| TASK REQUIREMENTS |
Of all the lines in the material, how many carry the string "strand"? Respond with the number by itself.
■ ■ ■ ■ ■ ■ ■
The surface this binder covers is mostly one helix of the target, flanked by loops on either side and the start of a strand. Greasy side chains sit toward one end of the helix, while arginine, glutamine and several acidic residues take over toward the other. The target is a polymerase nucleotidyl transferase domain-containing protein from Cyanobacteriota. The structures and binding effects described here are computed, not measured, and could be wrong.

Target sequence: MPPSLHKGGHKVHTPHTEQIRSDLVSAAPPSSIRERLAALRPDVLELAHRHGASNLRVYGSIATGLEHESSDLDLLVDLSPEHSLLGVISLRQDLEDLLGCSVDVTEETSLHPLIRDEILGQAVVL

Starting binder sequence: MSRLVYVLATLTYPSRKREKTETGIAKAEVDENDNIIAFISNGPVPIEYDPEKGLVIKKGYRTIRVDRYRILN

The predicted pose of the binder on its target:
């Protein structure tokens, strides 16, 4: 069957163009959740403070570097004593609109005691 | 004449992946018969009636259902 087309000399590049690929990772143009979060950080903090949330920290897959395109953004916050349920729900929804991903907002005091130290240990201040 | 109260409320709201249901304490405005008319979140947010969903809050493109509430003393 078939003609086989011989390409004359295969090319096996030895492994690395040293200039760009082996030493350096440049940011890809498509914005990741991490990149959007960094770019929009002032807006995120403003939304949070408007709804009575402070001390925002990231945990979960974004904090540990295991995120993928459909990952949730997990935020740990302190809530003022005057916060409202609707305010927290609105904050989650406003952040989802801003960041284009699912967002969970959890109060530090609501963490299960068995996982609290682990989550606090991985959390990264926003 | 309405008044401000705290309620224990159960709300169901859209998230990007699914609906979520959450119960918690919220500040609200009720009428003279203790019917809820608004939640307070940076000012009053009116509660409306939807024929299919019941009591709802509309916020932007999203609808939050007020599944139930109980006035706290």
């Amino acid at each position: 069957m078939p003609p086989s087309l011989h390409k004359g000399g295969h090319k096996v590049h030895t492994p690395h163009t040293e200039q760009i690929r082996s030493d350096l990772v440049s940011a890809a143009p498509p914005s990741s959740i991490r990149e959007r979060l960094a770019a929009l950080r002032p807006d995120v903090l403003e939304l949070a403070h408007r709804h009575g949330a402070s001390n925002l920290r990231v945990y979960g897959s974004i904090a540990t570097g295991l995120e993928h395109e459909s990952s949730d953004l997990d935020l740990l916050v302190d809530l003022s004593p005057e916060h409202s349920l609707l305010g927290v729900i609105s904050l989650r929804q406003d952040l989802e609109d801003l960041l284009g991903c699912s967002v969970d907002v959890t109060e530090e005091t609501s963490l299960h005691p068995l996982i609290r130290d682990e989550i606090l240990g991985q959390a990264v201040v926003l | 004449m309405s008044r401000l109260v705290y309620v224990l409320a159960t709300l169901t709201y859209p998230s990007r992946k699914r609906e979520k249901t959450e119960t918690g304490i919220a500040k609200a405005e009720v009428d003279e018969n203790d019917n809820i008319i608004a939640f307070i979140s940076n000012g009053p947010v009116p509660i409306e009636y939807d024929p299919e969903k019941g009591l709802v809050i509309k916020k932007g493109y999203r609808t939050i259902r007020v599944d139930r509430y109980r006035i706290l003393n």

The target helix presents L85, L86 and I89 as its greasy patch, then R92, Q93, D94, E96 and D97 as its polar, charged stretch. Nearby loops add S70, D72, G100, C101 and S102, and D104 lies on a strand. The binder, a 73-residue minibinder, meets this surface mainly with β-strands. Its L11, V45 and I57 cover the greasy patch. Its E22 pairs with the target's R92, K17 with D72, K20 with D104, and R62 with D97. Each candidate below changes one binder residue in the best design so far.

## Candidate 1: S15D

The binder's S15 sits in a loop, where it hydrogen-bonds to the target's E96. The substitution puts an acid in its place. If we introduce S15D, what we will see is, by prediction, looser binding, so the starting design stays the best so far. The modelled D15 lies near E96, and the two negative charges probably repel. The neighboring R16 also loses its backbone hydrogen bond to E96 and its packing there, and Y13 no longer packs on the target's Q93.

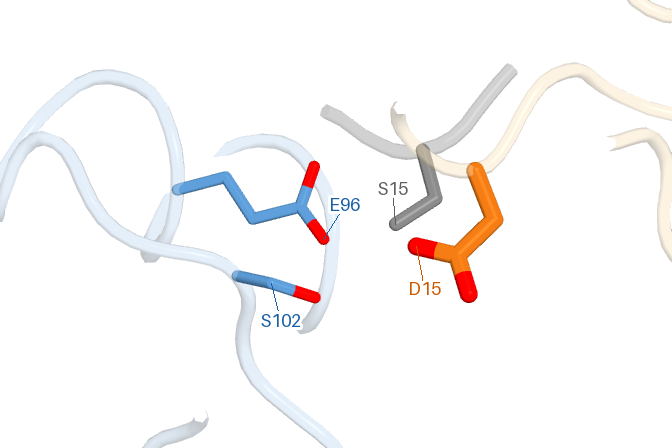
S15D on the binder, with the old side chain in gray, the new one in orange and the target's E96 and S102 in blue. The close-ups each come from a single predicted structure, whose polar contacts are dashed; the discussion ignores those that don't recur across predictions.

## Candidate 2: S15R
■ ■ ■ ■ ■ ■ ■
| ANSWER TO THIS PROBLEM |
2